Cloud pricing models can be complex. In fact, it’s often difficult for public cloud users to decipher a) what they’re spending, b) whether they need to be spending that much, and c) how to save on their cloud costs. The good news is that this doesn’t need to be an ongoing battle. Once you get a handle on what you’re spending, you can automate the cost control process to ensure that you only spend what you need to.
By the way, I recently talked about this on The Cloudcast podcast – if you prefer to listen, check out the episode.
All Cloud Pricing Models Require Cost Management
The major cloud service providers – Amazon Web Services, Microsoft Azure, and Google Cloud Platform – offer several pricing models for compute services – by usage, Reserved, and Spot pricing.
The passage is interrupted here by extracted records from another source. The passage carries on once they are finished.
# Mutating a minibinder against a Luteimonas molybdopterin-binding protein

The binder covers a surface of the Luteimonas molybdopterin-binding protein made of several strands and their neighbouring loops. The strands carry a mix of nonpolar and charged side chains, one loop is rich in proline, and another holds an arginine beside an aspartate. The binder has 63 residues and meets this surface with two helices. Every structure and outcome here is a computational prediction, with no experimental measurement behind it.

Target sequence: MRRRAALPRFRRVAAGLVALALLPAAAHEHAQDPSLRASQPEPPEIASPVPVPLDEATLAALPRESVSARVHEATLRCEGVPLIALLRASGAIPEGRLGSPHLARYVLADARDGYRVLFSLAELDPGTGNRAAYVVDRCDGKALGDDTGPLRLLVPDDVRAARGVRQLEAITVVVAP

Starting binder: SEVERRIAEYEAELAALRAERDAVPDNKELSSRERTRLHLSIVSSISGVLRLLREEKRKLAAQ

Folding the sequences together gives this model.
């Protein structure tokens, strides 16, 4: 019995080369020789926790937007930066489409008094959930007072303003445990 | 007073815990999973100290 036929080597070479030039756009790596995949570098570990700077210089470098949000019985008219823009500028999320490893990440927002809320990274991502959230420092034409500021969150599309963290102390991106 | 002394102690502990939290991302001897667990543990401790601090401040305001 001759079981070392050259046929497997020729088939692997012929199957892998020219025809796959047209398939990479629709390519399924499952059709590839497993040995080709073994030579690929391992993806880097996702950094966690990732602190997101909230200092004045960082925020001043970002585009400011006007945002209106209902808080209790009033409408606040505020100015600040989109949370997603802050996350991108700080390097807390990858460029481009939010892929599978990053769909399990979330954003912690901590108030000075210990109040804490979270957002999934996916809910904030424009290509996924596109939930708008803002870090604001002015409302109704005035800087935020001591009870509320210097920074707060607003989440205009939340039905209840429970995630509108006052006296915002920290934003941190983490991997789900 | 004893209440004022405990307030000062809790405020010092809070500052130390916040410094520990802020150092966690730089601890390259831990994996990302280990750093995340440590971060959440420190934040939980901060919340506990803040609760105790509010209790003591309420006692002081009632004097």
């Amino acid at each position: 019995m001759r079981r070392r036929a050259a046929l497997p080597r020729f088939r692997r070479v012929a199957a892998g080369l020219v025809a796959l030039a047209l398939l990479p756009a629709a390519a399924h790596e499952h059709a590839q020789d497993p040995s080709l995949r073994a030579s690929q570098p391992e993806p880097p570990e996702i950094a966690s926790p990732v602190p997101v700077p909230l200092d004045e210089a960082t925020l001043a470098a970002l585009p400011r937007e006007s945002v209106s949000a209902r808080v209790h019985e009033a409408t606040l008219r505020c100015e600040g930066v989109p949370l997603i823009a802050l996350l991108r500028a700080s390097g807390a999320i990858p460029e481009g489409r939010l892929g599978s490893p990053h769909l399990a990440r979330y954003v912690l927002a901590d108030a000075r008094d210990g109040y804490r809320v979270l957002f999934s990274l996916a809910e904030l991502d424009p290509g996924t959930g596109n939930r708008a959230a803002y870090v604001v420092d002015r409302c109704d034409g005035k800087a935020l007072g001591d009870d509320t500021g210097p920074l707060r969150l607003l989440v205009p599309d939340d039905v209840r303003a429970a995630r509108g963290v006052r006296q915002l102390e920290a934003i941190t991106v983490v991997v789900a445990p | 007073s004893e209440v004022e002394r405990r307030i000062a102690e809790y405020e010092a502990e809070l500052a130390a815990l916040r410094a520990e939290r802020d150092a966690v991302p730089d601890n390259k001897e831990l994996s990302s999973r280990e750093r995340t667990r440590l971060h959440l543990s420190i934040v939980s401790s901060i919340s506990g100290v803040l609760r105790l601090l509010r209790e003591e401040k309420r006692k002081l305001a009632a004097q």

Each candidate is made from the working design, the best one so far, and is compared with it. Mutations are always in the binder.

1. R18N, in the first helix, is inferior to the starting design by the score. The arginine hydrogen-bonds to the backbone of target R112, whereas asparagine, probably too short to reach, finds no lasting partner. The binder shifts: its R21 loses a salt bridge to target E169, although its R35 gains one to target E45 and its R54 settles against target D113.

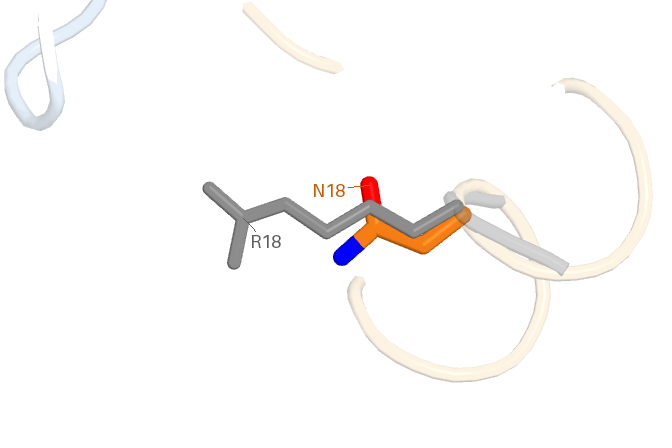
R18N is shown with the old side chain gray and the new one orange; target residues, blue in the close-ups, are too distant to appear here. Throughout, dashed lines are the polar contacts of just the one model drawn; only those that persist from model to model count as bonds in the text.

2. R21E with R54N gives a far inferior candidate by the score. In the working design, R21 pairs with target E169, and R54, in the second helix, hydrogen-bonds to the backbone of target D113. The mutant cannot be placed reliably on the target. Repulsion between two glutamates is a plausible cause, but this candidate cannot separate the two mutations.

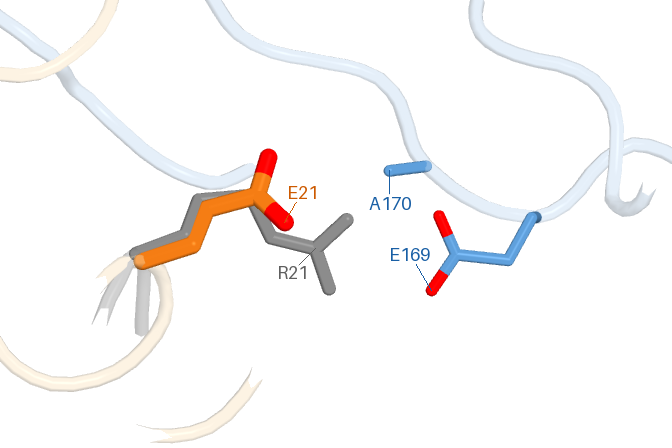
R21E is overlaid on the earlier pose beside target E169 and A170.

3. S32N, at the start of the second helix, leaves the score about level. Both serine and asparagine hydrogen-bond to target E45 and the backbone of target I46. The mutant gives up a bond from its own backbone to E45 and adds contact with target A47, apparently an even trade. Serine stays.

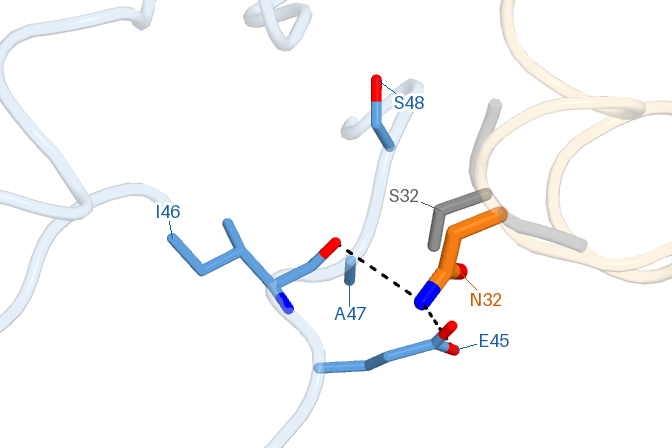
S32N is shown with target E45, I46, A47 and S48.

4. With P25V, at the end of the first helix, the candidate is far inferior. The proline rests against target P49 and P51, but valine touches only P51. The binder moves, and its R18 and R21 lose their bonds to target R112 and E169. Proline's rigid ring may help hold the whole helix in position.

The basic model is by usage – typically this has been per-hour, although AWS and Google both recently announced per-second billing (more on this next week.) This requires careful cost management, so users can determine whether they’re paying for resources that are running when they’re not actually needed. This could be paying for non-production instances on nights and weekends when no one is using them, or paying for oversized instances that are not optimally utilized.
Then there are Reserved Instances, which allow you to pre-pay partially or entirely. The billing calculation is done on the back end, so it still requires management effort to ensure that the instances you are running are actually eligible for the Reserved Instances you’ve paid for.
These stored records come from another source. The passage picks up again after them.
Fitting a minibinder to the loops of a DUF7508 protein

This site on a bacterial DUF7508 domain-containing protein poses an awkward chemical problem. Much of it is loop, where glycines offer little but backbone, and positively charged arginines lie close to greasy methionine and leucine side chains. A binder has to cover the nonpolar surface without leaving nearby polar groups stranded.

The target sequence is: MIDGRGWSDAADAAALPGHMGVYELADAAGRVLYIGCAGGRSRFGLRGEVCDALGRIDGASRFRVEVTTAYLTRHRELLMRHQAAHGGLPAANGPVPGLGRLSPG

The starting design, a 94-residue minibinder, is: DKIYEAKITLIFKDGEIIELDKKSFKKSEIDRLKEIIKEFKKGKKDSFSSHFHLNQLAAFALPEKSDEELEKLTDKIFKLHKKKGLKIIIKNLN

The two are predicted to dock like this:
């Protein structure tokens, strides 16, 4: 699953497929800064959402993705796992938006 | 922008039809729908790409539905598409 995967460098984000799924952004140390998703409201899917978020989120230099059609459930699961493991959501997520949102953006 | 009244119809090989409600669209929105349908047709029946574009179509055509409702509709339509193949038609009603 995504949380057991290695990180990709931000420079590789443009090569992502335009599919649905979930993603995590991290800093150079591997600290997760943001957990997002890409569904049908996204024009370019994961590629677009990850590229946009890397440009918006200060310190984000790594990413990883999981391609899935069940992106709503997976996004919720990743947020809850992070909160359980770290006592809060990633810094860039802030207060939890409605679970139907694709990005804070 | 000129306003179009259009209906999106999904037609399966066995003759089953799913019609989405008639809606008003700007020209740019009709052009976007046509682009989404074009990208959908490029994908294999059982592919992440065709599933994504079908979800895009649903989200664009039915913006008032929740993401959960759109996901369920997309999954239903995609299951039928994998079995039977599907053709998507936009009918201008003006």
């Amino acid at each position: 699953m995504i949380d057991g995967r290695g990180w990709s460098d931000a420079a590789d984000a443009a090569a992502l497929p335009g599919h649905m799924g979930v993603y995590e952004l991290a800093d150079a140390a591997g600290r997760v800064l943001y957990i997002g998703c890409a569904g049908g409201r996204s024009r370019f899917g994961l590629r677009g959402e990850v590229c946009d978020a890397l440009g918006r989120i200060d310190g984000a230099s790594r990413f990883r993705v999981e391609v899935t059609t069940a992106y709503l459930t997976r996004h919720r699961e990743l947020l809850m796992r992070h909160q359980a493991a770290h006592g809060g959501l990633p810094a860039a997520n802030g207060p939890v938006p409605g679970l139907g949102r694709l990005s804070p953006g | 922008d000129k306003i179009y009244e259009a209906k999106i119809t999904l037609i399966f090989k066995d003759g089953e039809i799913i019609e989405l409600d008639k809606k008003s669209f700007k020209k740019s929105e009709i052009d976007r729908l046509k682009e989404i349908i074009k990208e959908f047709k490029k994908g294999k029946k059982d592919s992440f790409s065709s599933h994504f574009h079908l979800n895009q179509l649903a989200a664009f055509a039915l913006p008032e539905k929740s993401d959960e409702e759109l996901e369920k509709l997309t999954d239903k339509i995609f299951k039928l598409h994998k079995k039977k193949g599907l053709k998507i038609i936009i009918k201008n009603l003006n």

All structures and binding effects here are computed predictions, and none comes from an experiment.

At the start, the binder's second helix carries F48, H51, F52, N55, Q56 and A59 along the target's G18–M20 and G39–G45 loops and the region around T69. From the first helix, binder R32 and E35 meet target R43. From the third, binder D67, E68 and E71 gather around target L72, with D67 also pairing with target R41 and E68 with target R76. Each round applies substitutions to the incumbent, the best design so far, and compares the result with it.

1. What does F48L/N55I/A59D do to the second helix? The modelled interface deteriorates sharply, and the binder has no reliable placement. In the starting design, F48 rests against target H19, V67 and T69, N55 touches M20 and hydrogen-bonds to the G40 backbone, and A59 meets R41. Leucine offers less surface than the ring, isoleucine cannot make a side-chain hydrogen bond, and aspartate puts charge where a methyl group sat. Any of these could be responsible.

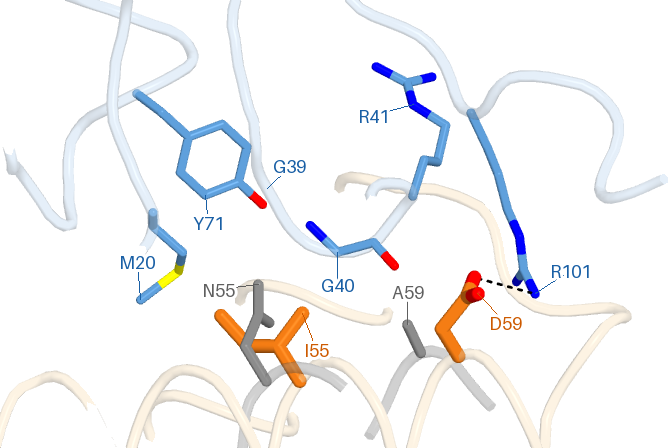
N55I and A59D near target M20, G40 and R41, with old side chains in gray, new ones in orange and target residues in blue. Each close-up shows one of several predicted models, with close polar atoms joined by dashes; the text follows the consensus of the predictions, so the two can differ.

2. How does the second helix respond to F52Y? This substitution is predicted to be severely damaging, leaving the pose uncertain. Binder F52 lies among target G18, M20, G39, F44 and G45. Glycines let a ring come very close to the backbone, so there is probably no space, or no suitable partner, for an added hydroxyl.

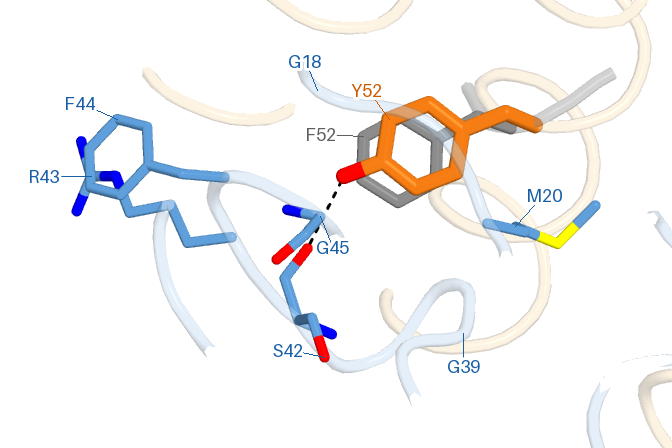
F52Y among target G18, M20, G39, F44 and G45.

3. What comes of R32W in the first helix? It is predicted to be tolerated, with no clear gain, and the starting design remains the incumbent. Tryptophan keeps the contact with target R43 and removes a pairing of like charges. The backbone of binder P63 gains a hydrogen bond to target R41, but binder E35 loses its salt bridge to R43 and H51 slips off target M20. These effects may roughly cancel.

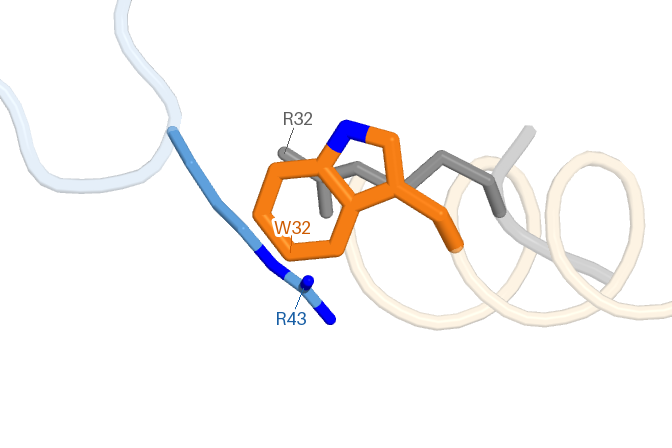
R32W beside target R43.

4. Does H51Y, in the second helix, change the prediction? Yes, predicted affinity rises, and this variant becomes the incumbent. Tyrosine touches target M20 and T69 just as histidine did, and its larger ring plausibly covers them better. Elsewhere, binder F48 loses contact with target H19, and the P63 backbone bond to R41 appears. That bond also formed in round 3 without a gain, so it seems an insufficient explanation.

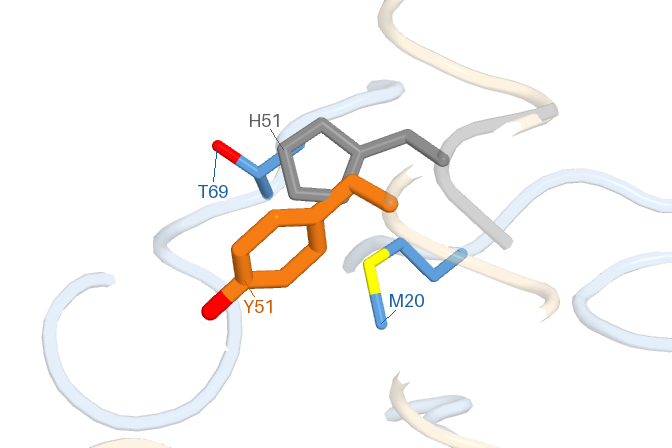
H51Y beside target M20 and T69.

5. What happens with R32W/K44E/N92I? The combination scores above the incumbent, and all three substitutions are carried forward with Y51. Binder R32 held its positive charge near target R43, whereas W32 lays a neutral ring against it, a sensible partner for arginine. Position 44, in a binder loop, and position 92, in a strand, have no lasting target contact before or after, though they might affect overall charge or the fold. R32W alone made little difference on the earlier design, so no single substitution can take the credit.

As to whether these are actually a good choice for you, see the following blog post: Are AWS Reserved Instances Better Than On-Demand? It’s about AWS Reserved Instances, although similar principles apply to Azure Reserved Instances.
Spot instances allow you to bid on and use spare compute capacity for a cheap price, but their inherent risk means that you have to build fault-tolerant applications in order to take advantage of this cost-saving option.
However You’re Paying, You Need to Automate
The bottom line is that while visibility into the costs incurred by your cloud pricing model is an important first step, in order to actually reduce and optimize your cloud spend, you need to be able to take automated actions to reduce infrastructure costs.
To this end, our customers told us that they would like the ability to park instances based on utilization data. So, we’re currently developing this capability, which will be released in early December. Following that, we will add the ability for ParkMyCloud to give you right sizing recommendations – so not only will you be able to automatically park your idle instances, you’ll also be able to automatically size instances to correctly fit your workloads so you’re not overpaying.
Though cloud pricing can be complicated, with governance and automated savings measures in place, you can put cost worries to the back of your mind and focus on your primary objectives.